▶ _What you have to do_: The reply should contain every entry below exactly as written, with no images.

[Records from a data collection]
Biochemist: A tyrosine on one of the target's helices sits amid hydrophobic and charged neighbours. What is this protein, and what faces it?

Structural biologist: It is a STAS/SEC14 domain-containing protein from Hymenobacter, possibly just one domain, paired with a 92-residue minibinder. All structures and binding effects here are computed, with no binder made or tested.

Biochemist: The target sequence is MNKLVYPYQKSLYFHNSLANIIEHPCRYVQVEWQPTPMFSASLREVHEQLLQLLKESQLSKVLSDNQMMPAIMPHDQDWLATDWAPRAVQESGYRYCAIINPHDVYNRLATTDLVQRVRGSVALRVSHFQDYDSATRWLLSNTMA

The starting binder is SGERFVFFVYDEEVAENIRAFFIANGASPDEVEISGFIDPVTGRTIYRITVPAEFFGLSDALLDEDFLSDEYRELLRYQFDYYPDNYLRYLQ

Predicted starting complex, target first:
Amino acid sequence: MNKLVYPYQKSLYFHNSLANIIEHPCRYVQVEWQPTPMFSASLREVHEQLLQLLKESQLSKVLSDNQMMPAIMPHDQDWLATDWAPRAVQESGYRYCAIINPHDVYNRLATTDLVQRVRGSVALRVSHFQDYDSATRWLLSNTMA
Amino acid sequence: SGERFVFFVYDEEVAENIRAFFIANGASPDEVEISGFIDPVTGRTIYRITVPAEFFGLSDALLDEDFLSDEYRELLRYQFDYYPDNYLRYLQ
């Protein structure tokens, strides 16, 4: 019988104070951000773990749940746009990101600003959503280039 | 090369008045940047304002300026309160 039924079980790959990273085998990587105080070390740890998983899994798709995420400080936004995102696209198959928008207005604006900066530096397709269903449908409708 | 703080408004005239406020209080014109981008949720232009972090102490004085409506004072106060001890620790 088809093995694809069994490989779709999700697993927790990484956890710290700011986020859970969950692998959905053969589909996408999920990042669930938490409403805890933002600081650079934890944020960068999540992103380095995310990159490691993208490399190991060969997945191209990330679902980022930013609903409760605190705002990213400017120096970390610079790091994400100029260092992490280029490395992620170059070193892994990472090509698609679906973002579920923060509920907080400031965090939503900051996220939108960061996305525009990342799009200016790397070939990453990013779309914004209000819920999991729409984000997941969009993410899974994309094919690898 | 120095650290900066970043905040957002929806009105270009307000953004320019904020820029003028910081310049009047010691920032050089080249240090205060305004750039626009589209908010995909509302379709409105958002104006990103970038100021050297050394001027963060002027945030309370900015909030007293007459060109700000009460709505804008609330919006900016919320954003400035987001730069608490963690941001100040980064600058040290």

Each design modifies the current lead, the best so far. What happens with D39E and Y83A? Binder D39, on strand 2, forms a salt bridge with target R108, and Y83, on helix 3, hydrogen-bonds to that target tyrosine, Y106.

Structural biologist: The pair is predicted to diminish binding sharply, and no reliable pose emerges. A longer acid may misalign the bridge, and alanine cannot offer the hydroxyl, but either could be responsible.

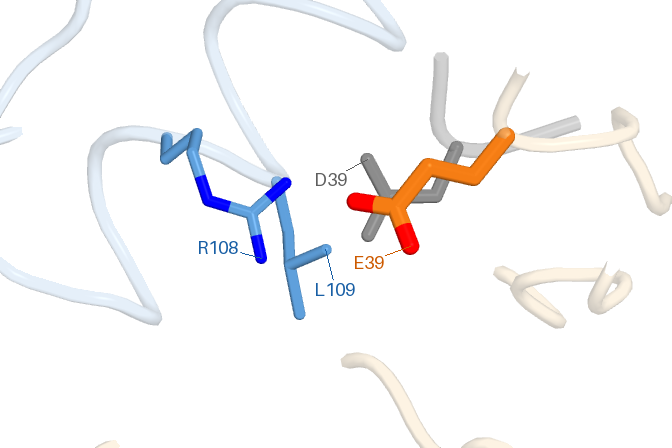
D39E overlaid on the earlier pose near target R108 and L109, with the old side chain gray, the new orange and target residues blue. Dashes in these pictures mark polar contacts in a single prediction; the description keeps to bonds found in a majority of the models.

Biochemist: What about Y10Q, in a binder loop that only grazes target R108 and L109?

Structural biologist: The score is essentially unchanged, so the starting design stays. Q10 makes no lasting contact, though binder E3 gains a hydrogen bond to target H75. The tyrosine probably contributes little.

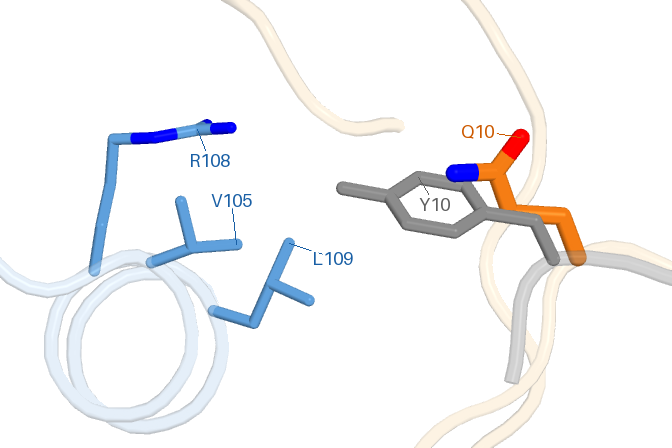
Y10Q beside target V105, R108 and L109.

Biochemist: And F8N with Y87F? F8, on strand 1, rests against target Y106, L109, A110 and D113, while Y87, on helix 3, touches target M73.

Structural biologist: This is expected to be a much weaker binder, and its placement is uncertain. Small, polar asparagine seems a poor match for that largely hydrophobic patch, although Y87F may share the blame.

▶ _Task response_:
Biochemist: A tyrosine on one of the target's helices sits amid hydrophobic and charged neighbours. What is this protein, and what faces it?

Structural biologist: It is a STAS/SEC14 domain-containing protein from Hymenobacter, possibly just one domain, paired with a 92-residue minibinder. All structures and binding effects here are computed, with no binder made or tested.

Biochemist: The target sequence is MNKLVYPYQKSLYFHNSLANIIEHPCRYVQVEWQPTPMFSASLREVHEQLLQLLKESQLSKVLSDNQMMPAIMPHDQDWLATDWAPRAVQESGYRYCAIINPHDVYNRLATTDLVQRVRGSVALRVSHFQDYDSATRWLLSNTMA

The starting binder is SGERFVFFVYDEEVAENIRAFFIANGASPDEVEISGFIDPVTGRTIYRITVPAEFFGLSDALLDEDFLSDEYRELLRYQFDYYPDNYLRYLQ

Predicted starting complex, target first:
Amino acid sequence: MNKLVYPYQKSLYFHNSLANIIEHPCRYVQVEWQPTPMFSASLREVHEQLLQLLKESQLSKVLSDNQMMPAIMPHDQDWLATDWAPRAVQESGYRYCAIINPHDVYNRLATTDLVQRVRGSVALRVSHFQDYDSATRWLLSNTMA
Amino acid sequence: SGERFVFFVYDEEVAENIRAFFIANGASPDEVEISGFIDPVTGRTIYRITVPAEFFGLSDALLDEDFLSDEYRELLRYQFDYYPDNYLRYLQ
């Protein structure tokens, strides 16, 4: 019988104070951000773990749940746009990101600003959503280039 | 090369008045940047304002300026309160 039924079980790959990273085998990587105080070390740890998983899994798709995420400080936004995102696209198959928008207005604006900066530096397709269903449908409708 | 703080408004005239406020209080014109981008949720232009972090102490004085409506004072106060001890620790 088809093995694809069994490989779709999700697993927790990484956890710290700011986020859970969950692998959905053969589909996408999920990042669930938490409403805890933002600081650079934890944020960068999540992103380095995310990159490691993208490399190991060969997945191209990330679902980022930013609903409760605190705002990213400017120096970390610079790091994400100029260092992490280029490395992620170059070193892994990472090509698609679906973002579920923060509920907080400031965090939503900051996220939108960061996305525009990342799009200016790397070939990453990013779309914004209000819920999991729409984000997941969009993410899974994309094919690898 | 120095650290900066970043905040957002929806009105270009307000953004320019904020820029003028910081310049009047010691920032050089080249240090205060305004750039626009589209908010995909509302379709409105958002104006990103970038100021050297050394001027963060002027945030309370900015909030007293007459060109700000009460709505804008609330919006900016919320954003400035987001730069608490963690941001100040980064600058040290």

Each design modifies the current lead, the best so far. What happens with D39E and Y83A? Binder D39, on strand 2, forms a salt bridge with target R108, and Y83, on helix 3, hydrogen-bonds to that target tyrosine, Y106.

Structural biologist: The pair is predicted to diminish binding sharply, and no reliable pose emerges. A longer acid may misalign the bridge, and alanine cannot offer the hydroxyl, but either could be responsible.

D39E overlaid on the earlier pose near target R108 and L109, with the old side chain gray, the new orange and target residues blue. Dashes in these pictures mark polar contacts in a single prediction; the description keeps to bonds found in a majority of the models.

Biochemist: What about Y10Q, in a binder loop that only grazes target R108 and L109?

Structural biologist: The score is essentially unchanged, so the starting design stays. Q10 makes no lasting contact, though binder E3 gains a hydrogen bond to target H75. The tyrosine probably contributes little.

Y10Q beside target V105, R108 and L109.

Biochemist: And F8N with Y87F? F8, on strand 1, rests against target Y106, L109, A110 and D113, while Y87, on helix 3, touches target M73.

Structural biologist: This is expected to be a much weaker binder, and its placement is uncertain. Small, polar asparagine seems a poor match for that largely hydrophobic patch, although Y87F may share the blame.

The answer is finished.